## [Given records]
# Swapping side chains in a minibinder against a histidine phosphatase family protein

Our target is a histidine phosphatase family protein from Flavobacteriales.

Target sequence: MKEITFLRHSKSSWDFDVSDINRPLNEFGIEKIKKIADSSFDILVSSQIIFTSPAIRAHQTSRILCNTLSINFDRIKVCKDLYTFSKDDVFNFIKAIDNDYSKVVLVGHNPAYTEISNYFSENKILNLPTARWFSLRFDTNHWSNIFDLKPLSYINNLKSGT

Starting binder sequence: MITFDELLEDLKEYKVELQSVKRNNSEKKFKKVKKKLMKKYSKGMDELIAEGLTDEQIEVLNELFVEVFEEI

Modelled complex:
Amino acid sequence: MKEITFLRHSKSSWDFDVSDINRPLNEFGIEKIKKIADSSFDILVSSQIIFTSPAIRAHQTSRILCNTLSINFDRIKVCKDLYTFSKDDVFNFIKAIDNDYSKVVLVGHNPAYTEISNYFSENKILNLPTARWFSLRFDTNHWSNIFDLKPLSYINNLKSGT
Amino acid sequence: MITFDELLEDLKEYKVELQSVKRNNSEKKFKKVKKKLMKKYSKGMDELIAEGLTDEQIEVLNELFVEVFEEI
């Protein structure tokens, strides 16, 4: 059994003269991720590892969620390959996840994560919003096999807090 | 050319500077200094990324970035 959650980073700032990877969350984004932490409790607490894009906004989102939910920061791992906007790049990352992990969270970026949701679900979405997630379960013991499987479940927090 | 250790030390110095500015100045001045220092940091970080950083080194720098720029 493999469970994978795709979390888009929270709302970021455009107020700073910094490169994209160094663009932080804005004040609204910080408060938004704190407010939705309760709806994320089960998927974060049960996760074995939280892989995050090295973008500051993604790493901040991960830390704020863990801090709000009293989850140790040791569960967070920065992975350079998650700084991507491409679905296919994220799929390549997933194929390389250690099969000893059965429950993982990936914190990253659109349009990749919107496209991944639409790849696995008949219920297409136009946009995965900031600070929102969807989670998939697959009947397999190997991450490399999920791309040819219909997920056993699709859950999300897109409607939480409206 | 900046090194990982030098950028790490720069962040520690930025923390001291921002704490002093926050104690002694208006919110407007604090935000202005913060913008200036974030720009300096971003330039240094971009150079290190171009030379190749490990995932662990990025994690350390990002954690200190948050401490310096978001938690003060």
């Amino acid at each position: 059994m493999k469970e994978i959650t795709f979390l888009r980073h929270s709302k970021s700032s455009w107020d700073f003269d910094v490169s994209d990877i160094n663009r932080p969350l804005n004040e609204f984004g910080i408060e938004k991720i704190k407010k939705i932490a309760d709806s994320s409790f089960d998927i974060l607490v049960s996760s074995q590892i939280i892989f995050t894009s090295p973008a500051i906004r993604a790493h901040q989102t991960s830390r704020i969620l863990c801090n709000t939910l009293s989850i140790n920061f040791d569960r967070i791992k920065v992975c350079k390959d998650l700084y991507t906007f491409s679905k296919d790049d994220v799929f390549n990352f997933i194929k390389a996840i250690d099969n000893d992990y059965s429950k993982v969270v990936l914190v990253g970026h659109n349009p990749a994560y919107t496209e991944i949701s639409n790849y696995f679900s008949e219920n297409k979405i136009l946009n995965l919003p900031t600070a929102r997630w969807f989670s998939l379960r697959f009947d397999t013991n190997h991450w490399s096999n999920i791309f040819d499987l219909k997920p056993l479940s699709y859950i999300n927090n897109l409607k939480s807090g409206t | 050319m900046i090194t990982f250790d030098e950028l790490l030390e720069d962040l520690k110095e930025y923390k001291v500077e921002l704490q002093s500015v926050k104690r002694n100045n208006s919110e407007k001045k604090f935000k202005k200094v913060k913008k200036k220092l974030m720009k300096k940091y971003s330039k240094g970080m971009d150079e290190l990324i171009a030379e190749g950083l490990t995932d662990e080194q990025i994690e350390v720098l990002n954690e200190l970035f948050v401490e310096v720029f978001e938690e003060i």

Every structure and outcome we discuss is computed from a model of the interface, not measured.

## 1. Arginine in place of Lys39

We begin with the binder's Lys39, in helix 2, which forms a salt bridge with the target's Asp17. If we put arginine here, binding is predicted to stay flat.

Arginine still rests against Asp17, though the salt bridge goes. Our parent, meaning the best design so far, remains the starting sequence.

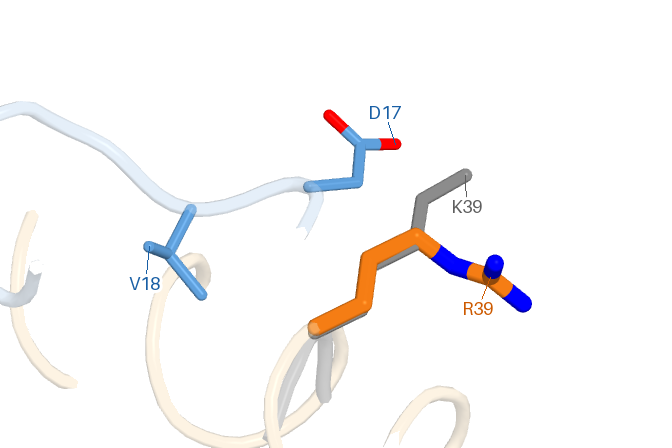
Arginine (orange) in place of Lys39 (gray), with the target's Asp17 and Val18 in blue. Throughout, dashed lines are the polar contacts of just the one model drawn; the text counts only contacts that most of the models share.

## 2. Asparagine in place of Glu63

## [Directions]
Write out every line in the data that holds the string "MITFDELLEDLKEYKVELQSVKRNNSEKKFKKVKKKLMKKYSKGMDELIAEGLTDEQIEVLNELFVEVFEEI".

## [Solved exercise]
Starting binder sequence: MITFDELLEDLKEYKVELQSVKRNNSEKKFKKVKKKLMKKYSKGMDELIAEGLTDEQIEVLNELFVEVFEEI
Amino acid sequence: MITFDELLEDLKEYKVELQSVKRNNSEKKFKKVKKKLMKKYSKGMDELIAEGLTDEQIEVLNELFVEVFEEI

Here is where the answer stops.